On September 20th 2:30pm, during the lab meeting, PHD student Ashkan Alinejad will give a presentation on his master thesis about speech recognition using recurrent neural network solutions.
On July 20th 2016, Zhelun Wu gave his master thesis defence on the topic of “Decipherment of Evasive or Encrypted Offensive Text”.
Here is the Abstract: A very common computational task in monitoring online chat sessions is stopping users from sending malicious chat messages. Examples of malicious messages include age-inappropriate language, cyber-bullying, and sending out personal information. Rule based filtering systems are commonly used to deal with this problem, but not all of the malicious messages can be filtered out as people invent increasingly subtle ways to disguise their malicious messages to bypass such filtering systems. Machine learning classifiers can also be used to identify and filter malicious messages. However, such classifiers still rely on training data that becomes out of date and new forms of malicious text cannot be detected by the classifier. In this thesis, to solve this problem we model the messages corrupted by a malicious user to bypass a chat filter as a cipher text. We apply automatic decipherment techniques using Expectation-Maximization with Hidden Markov Models and a beam search algorithm in order to decrypt corrupted malicious text back into plain text which can be then filtered using rules or a classifier.
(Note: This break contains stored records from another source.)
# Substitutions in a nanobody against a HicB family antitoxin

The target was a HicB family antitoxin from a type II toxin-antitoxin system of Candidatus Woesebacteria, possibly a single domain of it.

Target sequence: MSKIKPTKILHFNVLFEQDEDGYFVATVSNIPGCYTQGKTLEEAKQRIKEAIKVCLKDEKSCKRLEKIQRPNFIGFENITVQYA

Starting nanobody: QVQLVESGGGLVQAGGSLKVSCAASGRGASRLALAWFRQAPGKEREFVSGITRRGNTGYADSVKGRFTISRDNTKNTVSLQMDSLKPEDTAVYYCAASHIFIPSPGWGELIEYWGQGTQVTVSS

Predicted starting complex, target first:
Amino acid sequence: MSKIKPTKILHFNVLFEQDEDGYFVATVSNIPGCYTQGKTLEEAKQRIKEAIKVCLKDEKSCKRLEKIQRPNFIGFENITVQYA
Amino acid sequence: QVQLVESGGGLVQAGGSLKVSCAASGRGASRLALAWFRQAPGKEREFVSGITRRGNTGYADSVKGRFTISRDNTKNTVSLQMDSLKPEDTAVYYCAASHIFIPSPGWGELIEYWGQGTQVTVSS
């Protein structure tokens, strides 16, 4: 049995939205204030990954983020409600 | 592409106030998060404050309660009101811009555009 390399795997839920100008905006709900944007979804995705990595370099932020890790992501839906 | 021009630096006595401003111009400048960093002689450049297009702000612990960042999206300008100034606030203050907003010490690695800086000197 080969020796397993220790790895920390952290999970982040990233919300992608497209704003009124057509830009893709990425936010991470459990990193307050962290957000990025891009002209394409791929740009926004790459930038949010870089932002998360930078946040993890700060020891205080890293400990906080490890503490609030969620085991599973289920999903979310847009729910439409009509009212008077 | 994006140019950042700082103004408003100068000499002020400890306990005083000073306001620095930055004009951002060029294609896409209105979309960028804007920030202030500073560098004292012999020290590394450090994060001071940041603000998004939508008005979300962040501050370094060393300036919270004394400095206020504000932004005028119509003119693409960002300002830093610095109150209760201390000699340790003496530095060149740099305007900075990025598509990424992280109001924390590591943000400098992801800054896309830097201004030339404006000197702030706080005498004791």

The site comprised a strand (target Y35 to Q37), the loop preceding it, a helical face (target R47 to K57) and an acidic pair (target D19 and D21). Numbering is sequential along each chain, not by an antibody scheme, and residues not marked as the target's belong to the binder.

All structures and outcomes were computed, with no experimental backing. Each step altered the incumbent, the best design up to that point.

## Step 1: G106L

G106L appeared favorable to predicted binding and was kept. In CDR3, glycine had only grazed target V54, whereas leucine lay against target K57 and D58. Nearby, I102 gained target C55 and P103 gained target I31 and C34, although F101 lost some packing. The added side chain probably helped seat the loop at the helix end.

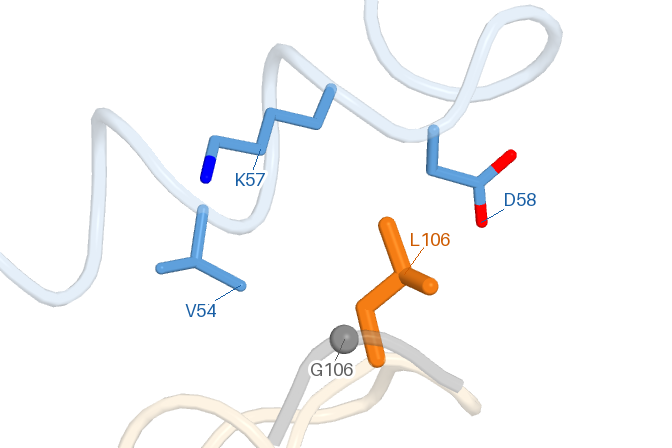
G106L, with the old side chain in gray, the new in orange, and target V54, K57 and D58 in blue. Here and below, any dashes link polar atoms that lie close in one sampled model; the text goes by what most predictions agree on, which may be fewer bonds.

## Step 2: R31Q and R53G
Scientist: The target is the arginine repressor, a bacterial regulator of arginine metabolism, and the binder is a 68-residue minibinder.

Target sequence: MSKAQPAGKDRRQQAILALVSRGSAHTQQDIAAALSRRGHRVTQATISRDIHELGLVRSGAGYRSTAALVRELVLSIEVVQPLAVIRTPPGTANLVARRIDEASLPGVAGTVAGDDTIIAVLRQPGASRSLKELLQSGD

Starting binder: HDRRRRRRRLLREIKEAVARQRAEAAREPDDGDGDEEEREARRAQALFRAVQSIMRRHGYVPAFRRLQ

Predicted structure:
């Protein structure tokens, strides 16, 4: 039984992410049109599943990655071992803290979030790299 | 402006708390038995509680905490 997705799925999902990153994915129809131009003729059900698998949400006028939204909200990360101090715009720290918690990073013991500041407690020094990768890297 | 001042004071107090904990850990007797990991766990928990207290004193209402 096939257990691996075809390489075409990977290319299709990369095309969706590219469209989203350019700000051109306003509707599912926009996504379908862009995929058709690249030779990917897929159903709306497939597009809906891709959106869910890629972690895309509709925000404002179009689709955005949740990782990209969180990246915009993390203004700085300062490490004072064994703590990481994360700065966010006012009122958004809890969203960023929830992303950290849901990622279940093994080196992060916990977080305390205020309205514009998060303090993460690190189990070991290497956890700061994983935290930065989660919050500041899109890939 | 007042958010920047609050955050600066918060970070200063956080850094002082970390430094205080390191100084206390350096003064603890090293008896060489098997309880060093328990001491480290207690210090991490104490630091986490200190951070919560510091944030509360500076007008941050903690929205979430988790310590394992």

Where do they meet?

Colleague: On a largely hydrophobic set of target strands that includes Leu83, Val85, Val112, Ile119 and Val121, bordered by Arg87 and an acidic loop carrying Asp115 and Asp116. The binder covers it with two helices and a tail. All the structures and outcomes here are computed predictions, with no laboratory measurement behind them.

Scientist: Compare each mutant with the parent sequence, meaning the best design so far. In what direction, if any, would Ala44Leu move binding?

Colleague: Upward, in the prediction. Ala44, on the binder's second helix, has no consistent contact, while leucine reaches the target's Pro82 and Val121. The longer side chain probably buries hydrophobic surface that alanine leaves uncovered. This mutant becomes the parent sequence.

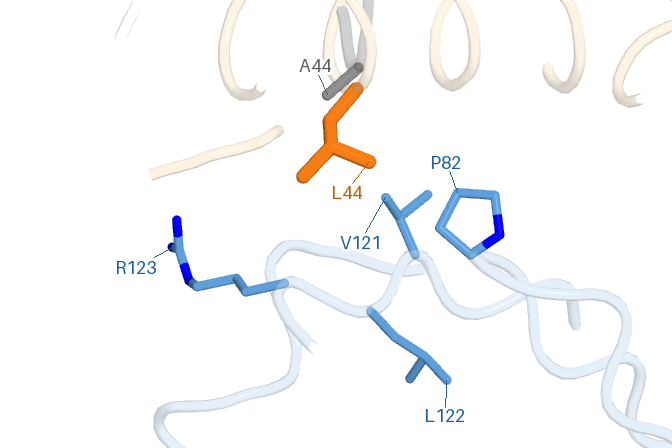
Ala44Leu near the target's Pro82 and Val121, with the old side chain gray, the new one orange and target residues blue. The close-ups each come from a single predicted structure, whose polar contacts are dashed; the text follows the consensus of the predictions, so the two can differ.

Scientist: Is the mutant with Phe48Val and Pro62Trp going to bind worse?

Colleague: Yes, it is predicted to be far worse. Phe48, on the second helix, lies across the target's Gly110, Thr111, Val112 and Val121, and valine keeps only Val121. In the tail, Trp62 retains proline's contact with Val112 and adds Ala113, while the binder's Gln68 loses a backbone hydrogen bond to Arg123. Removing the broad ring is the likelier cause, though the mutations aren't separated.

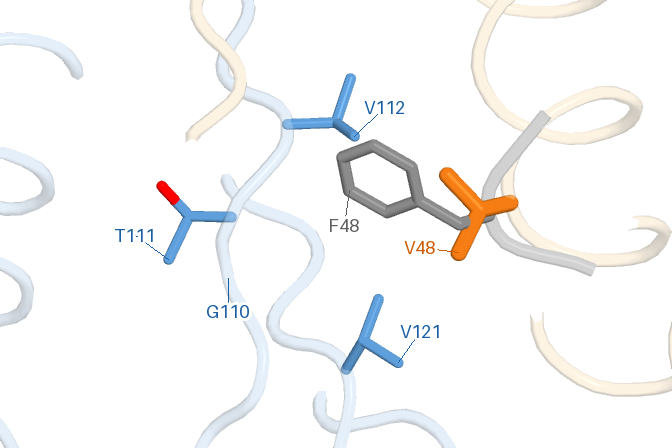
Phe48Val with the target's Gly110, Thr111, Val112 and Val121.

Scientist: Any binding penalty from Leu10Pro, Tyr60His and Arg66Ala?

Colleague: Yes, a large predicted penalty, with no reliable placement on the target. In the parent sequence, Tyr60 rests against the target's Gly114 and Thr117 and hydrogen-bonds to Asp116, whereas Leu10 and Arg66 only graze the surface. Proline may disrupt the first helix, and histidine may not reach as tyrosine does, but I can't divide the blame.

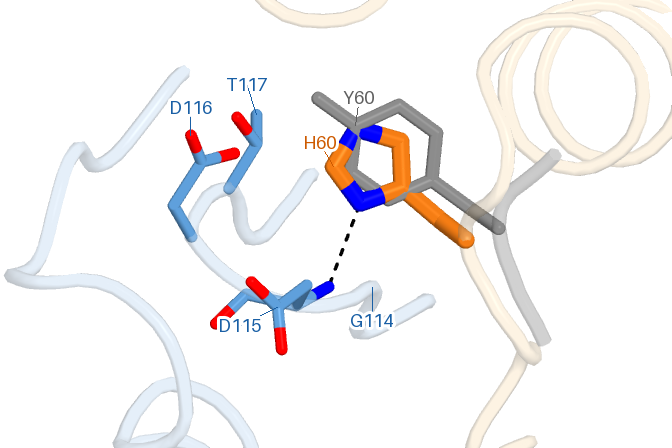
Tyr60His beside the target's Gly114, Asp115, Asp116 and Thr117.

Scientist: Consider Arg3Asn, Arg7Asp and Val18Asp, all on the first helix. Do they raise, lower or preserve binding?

At the June 22nd lab meeting (11:30am), Anahita will talk about Joint Prediction of Word Alignment with Alignment Types.
Abstract: Probabilistic models for word alignment do not distinguish between different types of word alignment links. We provide a new probabilistic model for word alignment in which alignments are associated with linguistically motivated alignment types. We provide a novel task of joint prediction of word alignment and alignment types.
On May 25th 11:30am, Andrei will give a presentation on the CKY algorithm and Canny, Hall, and Klein’s 2013 paper “A Multi-Teraflop Constituency Parser using GPUs.”